Franco Ferrari

Personal information
- Date of birth: 10 August 1995 (age 31)
- Place of birth: Rosario, Argentina
- Height: 1.91 m (6 ft 3 in)
- Position: Forward

Team information
- Current team: Guidonia
- Number: 30

Youth career
- 0000–2014: Unión

Senior career*
- Years: Team / Apps / (Gls)
- 2014: Scandicci / 3 / (0)
- 2014–2015: Castelfiorentino / 17 / (11)
- 2015–2016: Montecatini / 23 / (12)
- 2016–2019: Genoa / 0 / (0)
- 2017: → Tuttocuoio (loan) / 19 / (6)
- 2017–2018: → Pistoiese (loan) / 34 / (13)
- 2018–2019: → Brescia (loan) / 4 / (0)
- 2019: → Piacenza (loan) / 21 / (12)
- 2019–2022: Napoli / 0 / (0)
- 2019–2020: → Bari (loan) / 14 / (1)
- 2020: → Livorno (loan) / 9 / (2)
- 2020–2021: → Como (loan) / 28 / (5)
- 2021–2022: → Pescara (loan) / 40 / (19)
- 2022–2025: Vicenza / 86 / (36)
- 2025–2026: Salernitana / 32 / (7)
- 2026–: Guidonia / 2 / (0)

= Franco Ferrari (footballer, born 1995) =

Argentine professional footballer

Franco Ferrari (born 10 August 1995) is an Argentine professional footballer who plays as forward for club Guidonia. He also holds Italian citizenship.

==Club career==
He made his Serie C debut for Tuttocuoio on 22 January 2017 in a game against Lupa Roma.

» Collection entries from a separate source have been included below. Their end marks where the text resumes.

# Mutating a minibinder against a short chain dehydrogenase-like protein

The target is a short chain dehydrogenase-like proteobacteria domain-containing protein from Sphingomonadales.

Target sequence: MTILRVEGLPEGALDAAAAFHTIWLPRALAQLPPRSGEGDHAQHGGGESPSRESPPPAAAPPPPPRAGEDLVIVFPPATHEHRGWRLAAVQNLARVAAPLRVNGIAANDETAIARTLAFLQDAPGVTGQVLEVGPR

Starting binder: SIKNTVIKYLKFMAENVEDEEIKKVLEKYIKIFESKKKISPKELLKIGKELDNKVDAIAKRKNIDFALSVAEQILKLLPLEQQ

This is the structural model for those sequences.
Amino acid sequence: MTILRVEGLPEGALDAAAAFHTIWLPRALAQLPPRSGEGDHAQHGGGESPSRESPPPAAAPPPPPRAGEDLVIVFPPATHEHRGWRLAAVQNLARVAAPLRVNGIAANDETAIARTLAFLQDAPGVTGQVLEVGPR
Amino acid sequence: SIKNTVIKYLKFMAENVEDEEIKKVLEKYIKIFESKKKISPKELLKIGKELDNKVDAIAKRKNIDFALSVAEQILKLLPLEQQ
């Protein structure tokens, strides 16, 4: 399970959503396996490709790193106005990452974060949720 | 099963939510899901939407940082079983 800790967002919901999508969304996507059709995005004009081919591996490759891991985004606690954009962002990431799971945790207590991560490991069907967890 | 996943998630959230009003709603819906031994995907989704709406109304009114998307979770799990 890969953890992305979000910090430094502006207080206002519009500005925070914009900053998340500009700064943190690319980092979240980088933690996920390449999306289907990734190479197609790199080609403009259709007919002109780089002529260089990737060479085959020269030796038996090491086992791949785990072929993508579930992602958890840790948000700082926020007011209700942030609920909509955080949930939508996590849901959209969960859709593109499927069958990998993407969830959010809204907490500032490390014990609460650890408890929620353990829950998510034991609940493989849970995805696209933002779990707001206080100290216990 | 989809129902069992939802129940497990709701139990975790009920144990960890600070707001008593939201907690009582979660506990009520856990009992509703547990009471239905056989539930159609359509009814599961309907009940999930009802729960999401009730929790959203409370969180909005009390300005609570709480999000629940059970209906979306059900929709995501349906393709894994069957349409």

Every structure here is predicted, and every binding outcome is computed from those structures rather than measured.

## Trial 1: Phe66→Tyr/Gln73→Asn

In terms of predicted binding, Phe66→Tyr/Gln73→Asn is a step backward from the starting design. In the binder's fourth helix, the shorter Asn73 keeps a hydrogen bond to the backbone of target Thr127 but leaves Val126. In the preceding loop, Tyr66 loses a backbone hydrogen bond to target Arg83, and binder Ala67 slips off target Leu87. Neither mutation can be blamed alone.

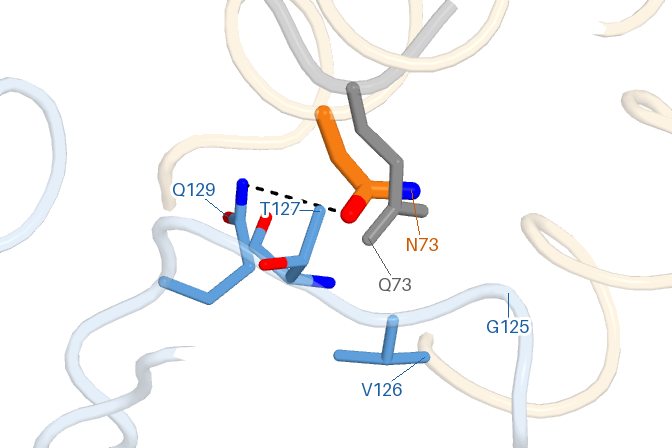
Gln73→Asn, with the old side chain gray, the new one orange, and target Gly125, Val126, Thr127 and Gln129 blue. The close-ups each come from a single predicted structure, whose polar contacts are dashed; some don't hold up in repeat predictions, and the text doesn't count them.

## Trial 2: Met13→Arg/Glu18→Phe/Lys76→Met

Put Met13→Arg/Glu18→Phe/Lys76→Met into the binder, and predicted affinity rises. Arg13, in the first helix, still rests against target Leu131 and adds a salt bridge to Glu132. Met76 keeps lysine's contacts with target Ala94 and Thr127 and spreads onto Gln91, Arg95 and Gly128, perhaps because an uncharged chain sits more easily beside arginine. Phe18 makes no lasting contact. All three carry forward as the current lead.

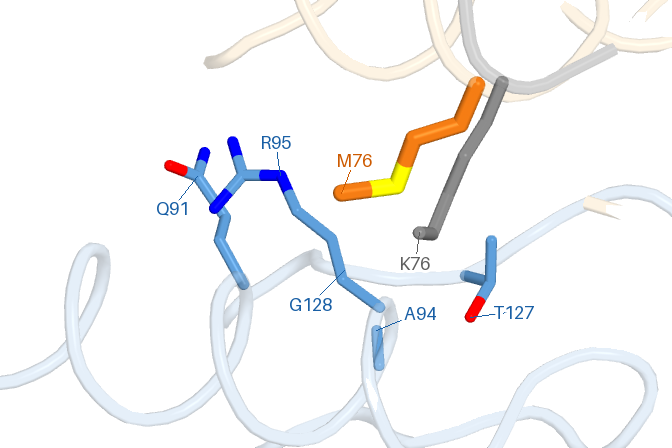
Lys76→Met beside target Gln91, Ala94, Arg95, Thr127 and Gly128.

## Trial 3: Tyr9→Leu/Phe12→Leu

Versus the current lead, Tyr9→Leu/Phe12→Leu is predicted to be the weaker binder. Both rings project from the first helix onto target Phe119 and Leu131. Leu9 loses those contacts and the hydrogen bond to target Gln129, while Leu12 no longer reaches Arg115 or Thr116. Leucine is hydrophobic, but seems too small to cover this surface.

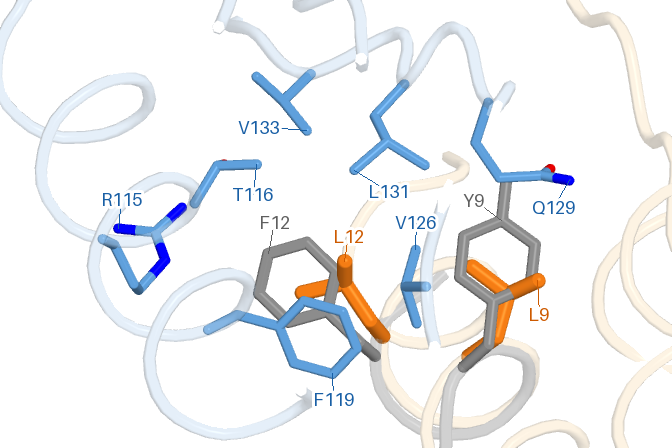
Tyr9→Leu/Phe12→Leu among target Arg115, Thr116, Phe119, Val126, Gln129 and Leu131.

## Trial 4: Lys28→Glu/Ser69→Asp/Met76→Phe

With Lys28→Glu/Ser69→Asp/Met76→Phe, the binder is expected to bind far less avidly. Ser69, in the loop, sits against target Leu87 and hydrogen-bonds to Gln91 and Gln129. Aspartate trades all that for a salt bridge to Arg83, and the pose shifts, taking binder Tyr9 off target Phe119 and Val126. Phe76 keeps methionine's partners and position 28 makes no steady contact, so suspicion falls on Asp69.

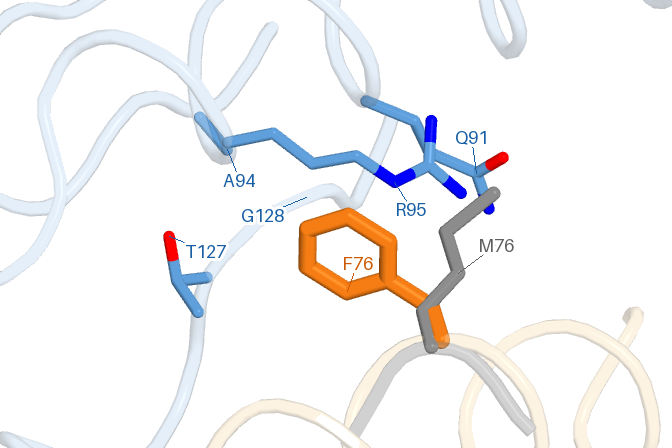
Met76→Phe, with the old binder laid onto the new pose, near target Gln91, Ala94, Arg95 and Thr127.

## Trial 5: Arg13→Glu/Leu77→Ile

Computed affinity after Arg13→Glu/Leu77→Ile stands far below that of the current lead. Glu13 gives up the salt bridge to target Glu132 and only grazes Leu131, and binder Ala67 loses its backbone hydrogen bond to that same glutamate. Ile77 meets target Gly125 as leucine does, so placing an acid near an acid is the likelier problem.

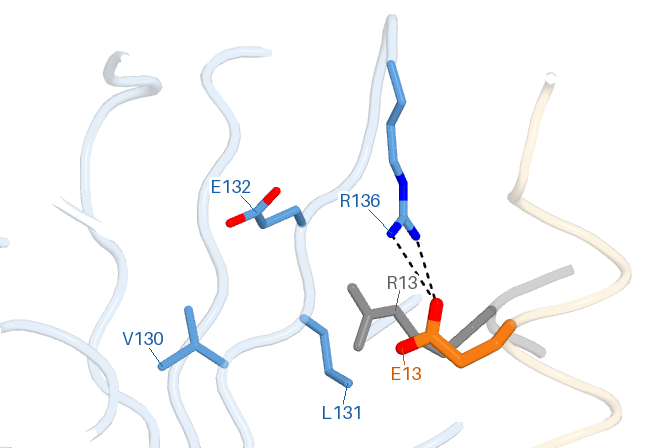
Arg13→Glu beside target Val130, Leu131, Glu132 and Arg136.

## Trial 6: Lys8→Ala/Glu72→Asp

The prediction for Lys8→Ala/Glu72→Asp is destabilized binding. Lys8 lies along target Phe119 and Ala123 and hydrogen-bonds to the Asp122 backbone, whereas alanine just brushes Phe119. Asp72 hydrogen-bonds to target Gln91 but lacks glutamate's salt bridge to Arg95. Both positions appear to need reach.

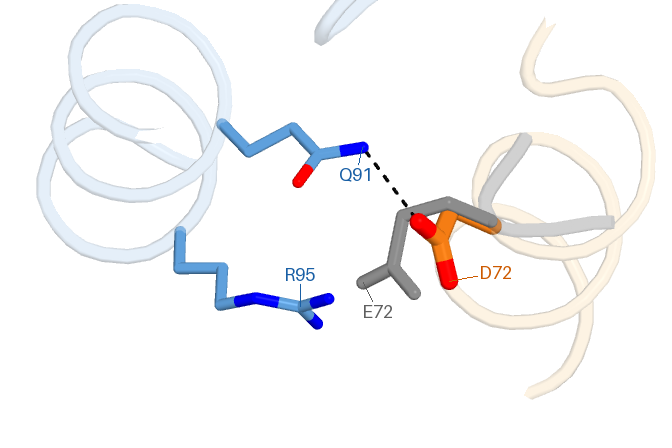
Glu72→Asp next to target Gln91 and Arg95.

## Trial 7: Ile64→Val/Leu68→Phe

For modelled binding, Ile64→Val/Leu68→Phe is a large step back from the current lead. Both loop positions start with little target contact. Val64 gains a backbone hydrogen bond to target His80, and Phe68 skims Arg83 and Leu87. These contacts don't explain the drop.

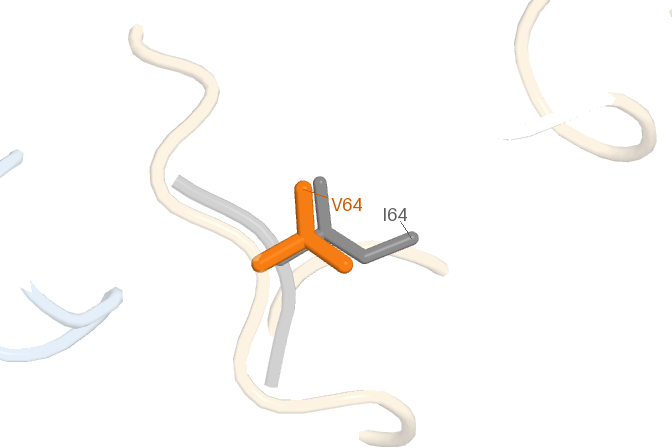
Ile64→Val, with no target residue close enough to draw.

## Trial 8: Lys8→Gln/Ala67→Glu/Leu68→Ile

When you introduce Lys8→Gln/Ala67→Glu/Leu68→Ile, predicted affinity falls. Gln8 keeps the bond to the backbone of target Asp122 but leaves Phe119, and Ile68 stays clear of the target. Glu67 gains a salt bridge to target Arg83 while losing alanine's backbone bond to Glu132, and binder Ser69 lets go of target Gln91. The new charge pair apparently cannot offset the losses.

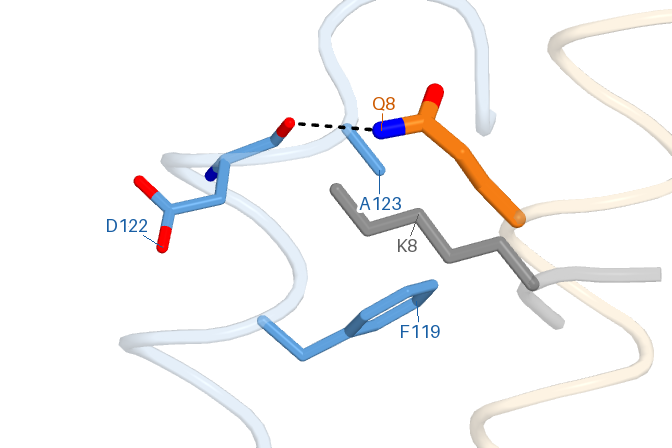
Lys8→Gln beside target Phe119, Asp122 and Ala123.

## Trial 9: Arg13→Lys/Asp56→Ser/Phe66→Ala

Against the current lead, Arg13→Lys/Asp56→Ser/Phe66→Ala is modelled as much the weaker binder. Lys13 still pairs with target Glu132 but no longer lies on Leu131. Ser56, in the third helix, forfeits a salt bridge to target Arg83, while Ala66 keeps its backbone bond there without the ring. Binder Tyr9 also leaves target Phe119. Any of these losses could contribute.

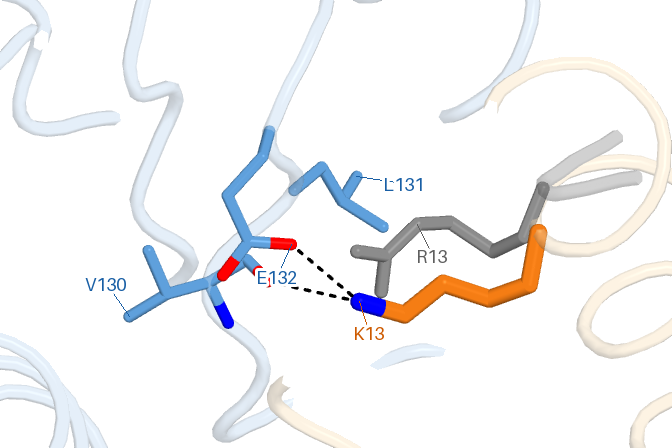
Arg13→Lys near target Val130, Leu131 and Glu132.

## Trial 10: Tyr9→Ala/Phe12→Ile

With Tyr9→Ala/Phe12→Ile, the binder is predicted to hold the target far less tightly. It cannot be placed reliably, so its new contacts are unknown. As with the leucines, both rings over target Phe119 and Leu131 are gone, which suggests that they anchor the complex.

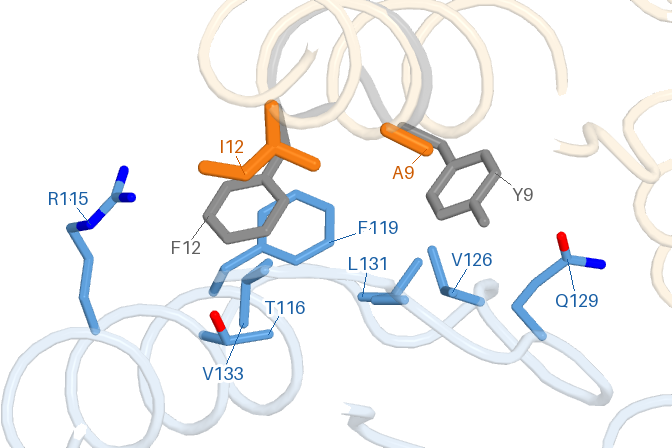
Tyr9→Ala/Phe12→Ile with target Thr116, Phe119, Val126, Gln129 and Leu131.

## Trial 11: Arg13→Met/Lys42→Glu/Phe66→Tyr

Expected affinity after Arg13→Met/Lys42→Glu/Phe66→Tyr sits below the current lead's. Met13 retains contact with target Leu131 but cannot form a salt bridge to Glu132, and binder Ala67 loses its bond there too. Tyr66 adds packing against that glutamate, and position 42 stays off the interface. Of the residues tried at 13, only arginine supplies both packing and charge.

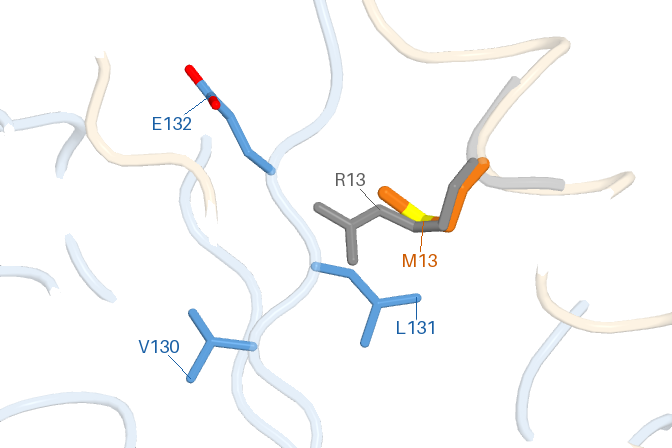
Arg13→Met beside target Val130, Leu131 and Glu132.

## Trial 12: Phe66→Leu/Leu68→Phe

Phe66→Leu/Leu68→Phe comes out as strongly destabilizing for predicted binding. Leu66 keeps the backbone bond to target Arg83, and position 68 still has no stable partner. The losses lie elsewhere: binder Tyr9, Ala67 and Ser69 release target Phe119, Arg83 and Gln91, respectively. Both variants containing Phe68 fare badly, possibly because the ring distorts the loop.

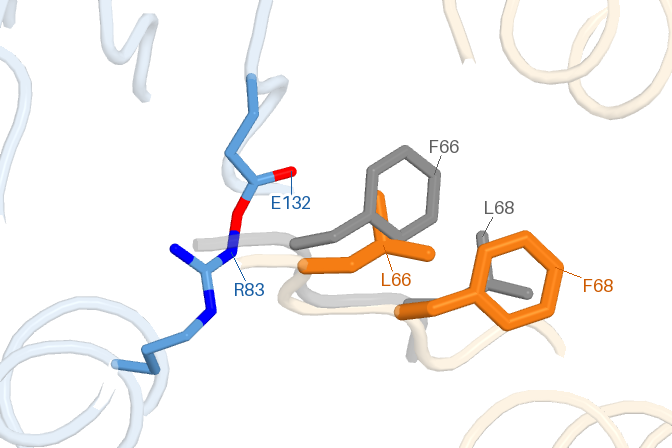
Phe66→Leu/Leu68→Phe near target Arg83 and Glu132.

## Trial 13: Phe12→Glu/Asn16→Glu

On 3 August 2018, he joined Brescia on loan.

On 14 January 2019, he moved on to another loan, to Piacenza.

On 3 August 2019, Ferrari joined Serie C club Bari on loan from Napoli until 30 June 2020.

On 30 January 2020 he moved on loan to Livorno.

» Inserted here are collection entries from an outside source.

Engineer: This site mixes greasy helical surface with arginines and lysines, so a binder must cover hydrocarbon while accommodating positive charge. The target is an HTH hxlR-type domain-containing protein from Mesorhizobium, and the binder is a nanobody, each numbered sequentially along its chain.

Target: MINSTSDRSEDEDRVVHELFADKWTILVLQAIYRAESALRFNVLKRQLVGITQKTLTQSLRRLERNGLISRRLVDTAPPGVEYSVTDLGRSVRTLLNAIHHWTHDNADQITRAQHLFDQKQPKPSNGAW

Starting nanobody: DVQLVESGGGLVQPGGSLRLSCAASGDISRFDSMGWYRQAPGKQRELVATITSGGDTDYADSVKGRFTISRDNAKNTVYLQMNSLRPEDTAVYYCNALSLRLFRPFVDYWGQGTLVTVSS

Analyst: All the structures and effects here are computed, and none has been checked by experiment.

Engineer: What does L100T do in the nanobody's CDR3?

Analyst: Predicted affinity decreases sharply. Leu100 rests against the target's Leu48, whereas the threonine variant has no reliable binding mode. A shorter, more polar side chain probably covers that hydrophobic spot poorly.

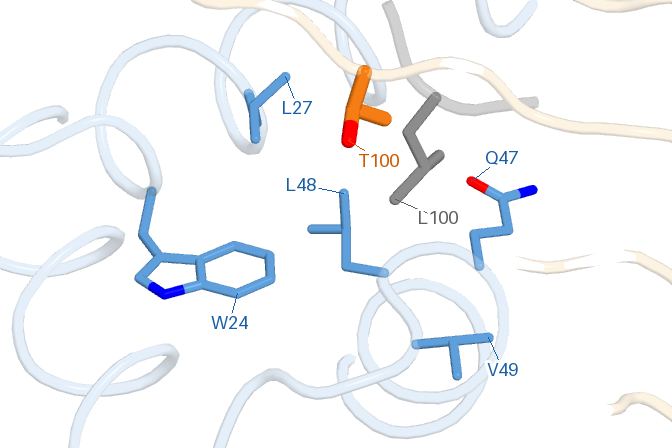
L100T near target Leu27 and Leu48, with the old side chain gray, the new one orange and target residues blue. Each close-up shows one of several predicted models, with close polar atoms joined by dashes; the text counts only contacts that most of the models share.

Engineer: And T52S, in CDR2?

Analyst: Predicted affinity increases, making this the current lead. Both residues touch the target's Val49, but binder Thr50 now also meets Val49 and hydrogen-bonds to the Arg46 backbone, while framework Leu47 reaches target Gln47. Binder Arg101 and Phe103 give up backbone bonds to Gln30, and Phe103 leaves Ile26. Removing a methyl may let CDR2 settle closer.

On 3 October 2020, he was loaned to Como.

On 3 August 2021, he joined Pescara on loan.

On 22 July 2022, Ferrari signed a three-year contract with Vicenza.

In the summer of 2025, he joined US Salernitana 1919, who were recently relegated to Serie C.

==Personal life==
Ferrari's brother, Gianluca, is also a professional footballer.